As informações foram desmentidas no dia seguinte por Pinheiro, que disse não haver evidências concretas sobre o uso de armas químicas por nenhum dos lados.

VIOLÊNCIA SECTÁRIA

Segundo a comissão, governo e rebeldes também estão usando uma "retórica perigosa que inflama as tensões sectárias e pode incitar violência massiva e indiscriminada, particularmente contra comunidades vulneráveis".

Em mais de dois anos do confronto, as diferenças se acirraram entre a maioria muçulmana sunita, que forma a base da oposição, e as minorias alauita -da qual faz parte Assad-, xiita, cristã e drusa, que veem no ditador uma proteção.

"Táticas brutais adotadas durante operações militares, especialmente pelas forças do governo, levaram a massacres frequentes e destruição numa escala sem precedentes", diz o texto.

O relatório também associa a presença de combatentes estrangeiros dos dois lados e à radicalização do confronto. O texto destaca o apoio do grupo radical libanês Hizbullah nas operações do regime sírio em Qusair e da Frente Popular para a Libertação da Palestina perto do campo Yarmouk, em Damasco.

No caso dos rebeldes, o relatório cita o reforço dado por "combatentes estrangeiros com inclinações jihadistas, geralmente vindos de países vizinhos".

ENVIO DE ARMAS

Como nos relatórios anteriores, a comissão faz poucas recomendações ao governo, aos rebeldes e à comunidade internacional -na maioria delas, é apenas um chamado ao diálogo, ao fim da violência e à solução política do conflito.
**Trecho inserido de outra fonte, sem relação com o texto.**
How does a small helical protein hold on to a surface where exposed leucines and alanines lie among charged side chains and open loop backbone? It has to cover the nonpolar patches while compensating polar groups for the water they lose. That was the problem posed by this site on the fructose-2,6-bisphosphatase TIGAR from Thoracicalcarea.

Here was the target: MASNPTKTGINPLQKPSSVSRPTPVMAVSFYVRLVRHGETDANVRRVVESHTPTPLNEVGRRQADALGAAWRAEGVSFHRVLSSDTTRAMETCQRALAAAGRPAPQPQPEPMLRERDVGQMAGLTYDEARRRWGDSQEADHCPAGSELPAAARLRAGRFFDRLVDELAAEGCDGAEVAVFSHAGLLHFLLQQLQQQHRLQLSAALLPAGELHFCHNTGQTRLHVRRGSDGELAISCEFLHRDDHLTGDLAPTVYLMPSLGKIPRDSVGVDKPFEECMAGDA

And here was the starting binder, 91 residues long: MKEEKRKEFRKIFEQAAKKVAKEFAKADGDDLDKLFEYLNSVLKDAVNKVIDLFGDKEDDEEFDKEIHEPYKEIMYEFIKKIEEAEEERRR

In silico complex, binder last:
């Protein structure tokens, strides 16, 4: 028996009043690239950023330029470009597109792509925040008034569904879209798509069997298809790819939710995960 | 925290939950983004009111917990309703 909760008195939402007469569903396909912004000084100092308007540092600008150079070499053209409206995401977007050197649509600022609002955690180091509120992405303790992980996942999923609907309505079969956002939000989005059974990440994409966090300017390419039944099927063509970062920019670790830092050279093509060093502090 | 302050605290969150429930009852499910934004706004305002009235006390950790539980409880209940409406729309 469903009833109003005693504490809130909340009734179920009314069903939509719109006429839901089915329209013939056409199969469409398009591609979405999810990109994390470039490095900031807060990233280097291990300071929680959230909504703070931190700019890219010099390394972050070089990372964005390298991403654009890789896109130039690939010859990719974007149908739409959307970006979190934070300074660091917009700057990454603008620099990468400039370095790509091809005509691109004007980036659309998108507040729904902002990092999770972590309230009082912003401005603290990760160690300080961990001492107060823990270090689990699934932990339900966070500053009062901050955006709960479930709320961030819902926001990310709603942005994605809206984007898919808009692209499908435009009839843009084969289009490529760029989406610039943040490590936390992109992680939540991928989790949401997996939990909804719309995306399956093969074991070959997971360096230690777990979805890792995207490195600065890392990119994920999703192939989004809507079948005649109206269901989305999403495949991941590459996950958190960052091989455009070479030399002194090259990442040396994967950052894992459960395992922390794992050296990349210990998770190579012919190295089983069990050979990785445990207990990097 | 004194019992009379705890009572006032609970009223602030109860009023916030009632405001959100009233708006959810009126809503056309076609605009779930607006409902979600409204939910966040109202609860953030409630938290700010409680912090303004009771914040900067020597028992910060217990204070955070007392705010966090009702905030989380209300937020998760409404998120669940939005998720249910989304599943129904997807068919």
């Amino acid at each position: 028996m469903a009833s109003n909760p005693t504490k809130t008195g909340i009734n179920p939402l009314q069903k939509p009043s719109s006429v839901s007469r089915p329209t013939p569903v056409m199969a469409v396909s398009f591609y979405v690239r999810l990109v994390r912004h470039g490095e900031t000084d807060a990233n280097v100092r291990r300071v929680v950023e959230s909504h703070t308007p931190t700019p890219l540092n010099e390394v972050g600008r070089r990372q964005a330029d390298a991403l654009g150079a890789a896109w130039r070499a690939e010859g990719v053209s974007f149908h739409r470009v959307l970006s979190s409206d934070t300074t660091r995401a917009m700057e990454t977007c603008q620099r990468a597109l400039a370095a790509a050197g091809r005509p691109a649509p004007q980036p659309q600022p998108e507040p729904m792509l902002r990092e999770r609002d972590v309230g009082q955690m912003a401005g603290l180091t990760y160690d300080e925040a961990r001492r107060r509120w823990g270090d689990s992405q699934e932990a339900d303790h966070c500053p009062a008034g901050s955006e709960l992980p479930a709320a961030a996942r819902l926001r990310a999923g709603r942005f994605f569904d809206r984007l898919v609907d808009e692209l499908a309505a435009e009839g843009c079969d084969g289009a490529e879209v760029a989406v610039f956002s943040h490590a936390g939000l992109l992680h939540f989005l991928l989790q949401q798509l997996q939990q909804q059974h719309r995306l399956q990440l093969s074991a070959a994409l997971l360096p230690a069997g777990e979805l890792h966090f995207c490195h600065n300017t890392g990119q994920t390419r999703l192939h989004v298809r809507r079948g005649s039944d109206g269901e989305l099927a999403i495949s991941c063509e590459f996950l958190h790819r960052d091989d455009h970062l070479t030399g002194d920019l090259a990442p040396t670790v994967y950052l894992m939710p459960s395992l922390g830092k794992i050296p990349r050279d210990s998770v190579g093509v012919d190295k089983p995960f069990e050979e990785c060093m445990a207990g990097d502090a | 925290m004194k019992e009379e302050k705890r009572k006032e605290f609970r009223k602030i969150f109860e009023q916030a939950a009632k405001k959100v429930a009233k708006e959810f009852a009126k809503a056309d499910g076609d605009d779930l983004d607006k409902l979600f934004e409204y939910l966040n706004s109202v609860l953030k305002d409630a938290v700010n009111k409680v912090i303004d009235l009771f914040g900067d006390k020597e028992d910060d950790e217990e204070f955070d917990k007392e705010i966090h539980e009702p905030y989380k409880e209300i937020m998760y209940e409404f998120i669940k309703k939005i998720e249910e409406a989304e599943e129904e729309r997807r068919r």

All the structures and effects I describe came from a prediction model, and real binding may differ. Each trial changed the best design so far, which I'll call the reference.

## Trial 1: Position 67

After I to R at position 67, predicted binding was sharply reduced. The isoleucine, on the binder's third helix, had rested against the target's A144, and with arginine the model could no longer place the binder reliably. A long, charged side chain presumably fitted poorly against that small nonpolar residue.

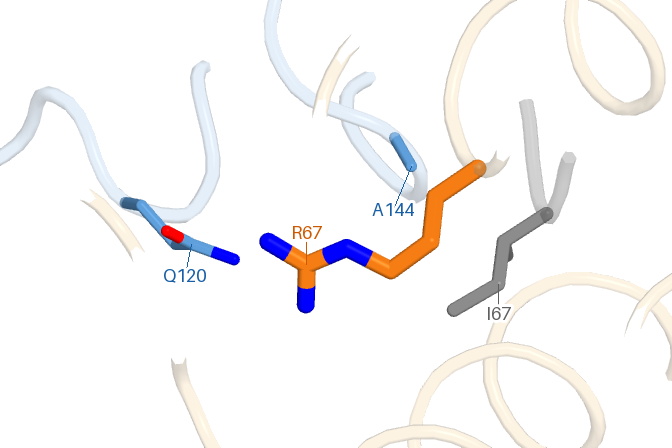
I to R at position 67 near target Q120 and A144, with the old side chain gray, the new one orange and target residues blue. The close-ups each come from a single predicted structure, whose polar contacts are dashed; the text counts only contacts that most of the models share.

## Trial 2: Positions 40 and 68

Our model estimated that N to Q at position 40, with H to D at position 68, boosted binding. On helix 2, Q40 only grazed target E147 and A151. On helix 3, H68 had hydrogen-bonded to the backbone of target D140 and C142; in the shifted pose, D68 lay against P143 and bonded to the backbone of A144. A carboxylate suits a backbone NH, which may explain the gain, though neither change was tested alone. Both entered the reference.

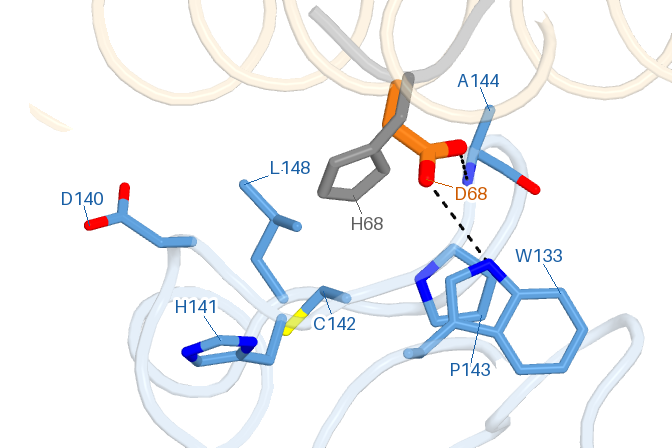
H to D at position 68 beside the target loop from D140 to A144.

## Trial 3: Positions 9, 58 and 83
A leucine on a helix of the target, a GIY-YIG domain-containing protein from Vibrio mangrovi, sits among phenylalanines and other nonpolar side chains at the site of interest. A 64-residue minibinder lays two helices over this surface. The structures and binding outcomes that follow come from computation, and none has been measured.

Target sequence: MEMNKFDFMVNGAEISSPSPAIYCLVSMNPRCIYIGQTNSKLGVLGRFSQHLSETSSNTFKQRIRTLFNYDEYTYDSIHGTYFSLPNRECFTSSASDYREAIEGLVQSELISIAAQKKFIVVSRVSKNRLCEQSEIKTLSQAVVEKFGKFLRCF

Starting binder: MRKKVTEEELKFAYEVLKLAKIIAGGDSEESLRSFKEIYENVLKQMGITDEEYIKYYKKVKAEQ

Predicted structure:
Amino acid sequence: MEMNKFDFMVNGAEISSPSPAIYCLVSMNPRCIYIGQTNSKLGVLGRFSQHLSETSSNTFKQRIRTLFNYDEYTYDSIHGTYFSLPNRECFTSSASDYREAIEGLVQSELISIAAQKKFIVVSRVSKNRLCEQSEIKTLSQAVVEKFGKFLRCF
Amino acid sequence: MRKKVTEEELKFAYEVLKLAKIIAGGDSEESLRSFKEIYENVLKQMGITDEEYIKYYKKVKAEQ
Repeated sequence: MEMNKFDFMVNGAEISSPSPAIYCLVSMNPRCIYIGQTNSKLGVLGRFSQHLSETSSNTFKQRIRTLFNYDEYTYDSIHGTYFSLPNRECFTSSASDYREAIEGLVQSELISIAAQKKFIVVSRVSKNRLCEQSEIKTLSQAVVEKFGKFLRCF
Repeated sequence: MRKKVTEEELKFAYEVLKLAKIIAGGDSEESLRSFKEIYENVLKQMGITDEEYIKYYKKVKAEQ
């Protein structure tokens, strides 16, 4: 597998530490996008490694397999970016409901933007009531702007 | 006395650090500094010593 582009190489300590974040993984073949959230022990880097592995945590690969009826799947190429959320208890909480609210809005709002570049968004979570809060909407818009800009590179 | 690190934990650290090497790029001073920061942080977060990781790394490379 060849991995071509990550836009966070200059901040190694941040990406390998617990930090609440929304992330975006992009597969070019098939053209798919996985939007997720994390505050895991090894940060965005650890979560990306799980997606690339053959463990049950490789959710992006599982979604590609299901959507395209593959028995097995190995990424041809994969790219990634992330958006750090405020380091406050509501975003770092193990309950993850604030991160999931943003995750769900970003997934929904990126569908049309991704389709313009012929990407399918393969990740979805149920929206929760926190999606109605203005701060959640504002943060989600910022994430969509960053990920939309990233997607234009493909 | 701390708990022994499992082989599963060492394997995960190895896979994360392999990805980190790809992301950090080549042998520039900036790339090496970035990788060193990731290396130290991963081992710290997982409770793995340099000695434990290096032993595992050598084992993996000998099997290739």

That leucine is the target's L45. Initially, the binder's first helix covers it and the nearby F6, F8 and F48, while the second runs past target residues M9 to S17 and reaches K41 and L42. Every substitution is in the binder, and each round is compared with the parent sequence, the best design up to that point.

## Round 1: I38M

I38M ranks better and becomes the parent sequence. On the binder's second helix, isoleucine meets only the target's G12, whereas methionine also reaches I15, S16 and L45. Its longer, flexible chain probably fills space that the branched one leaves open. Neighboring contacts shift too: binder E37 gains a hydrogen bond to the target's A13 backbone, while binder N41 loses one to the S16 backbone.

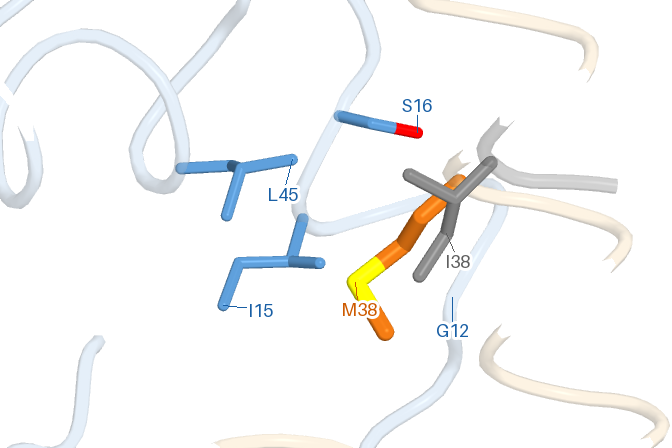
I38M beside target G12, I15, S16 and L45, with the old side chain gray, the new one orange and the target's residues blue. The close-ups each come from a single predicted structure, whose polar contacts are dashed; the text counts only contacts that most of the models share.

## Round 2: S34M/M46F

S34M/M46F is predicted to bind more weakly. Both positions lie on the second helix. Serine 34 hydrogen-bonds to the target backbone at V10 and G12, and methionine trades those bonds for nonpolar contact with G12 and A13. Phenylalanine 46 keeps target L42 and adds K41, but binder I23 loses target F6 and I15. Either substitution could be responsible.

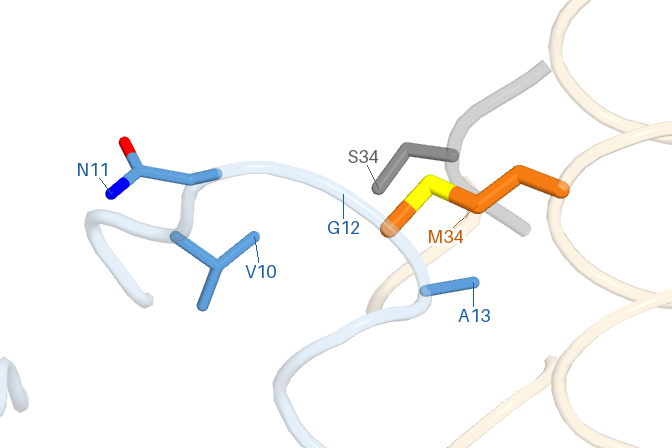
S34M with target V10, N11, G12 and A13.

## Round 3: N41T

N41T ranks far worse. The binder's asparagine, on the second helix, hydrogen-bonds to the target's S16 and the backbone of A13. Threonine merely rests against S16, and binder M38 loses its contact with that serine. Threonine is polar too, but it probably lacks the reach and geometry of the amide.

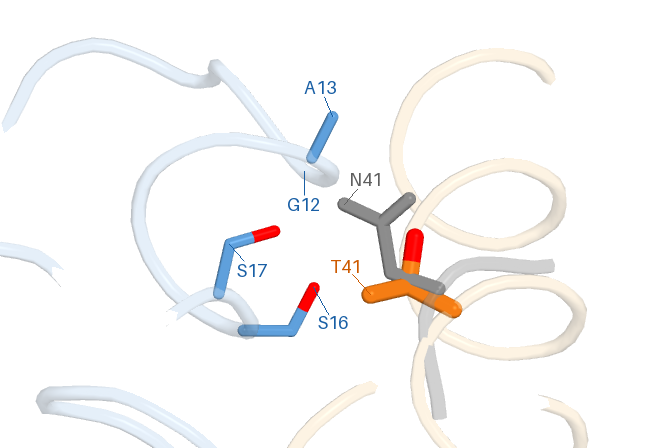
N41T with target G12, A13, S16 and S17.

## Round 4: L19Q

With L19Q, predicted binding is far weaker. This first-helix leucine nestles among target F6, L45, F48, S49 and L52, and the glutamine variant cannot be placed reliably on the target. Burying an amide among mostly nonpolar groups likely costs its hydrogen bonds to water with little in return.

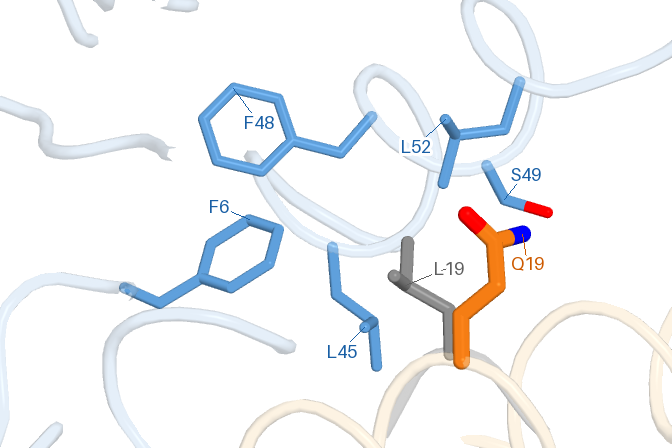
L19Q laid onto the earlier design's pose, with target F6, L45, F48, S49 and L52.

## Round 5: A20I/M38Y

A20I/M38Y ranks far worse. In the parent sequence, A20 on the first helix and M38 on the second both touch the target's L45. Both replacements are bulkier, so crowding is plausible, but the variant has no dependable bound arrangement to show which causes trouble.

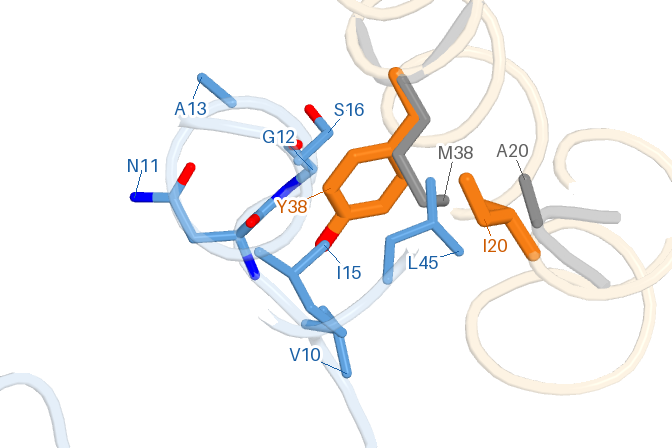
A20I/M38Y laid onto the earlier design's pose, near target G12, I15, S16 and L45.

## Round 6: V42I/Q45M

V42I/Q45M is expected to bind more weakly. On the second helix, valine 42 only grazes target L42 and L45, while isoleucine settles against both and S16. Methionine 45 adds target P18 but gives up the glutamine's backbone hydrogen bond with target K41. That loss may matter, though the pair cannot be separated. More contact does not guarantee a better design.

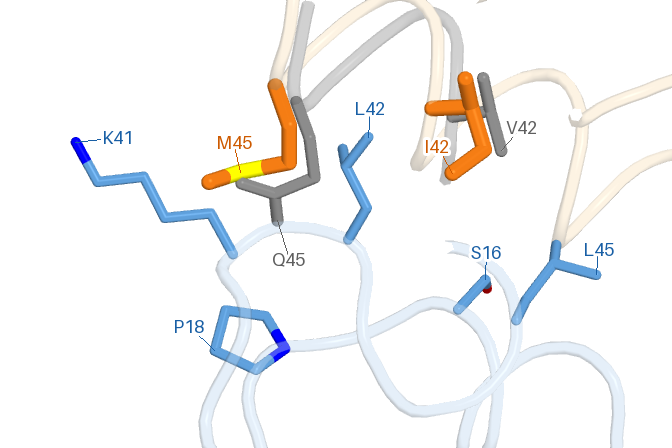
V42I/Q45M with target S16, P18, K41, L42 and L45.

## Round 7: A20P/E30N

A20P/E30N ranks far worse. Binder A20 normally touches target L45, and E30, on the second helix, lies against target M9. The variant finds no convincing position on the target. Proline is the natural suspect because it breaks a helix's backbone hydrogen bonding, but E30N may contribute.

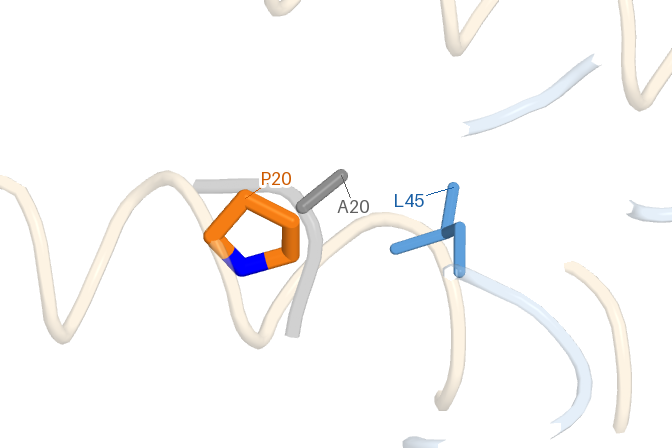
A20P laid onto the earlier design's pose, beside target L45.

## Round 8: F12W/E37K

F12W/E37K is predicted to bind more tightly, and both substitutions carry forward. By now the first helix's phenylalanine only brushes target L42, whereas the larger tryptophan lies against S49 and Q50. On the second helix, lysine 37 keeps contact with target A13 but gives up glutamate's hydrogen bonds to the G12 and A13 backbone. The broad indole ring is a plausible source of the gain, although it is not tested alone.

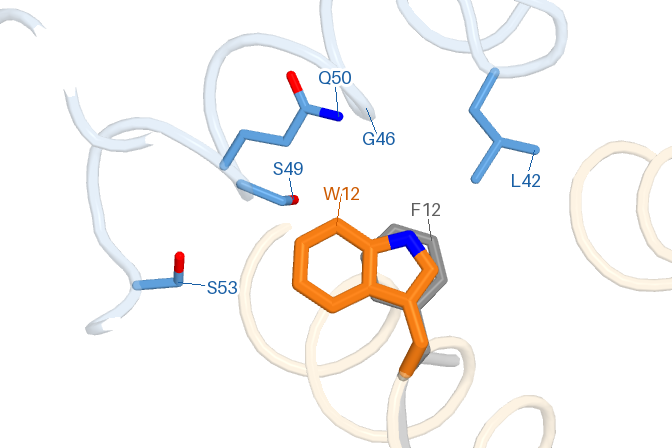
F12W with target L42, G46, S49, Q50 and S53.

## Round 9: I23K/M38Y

Desta vez, pede também aos demais países que contenham a escalada do conflito "restringindo a transferência de armas".

"O desespero das partes envolvidas no conflito resultou em novos níveis de crueldade e brutalidade, sustentados por um aumento na disponibilidade de armas", afirma o texto.

Para a comissão, Estados com influência sobre o regime sírio e os opositores devem tomar "medidas reais e tangíveis" para conter a crescente influência de facções extremistas.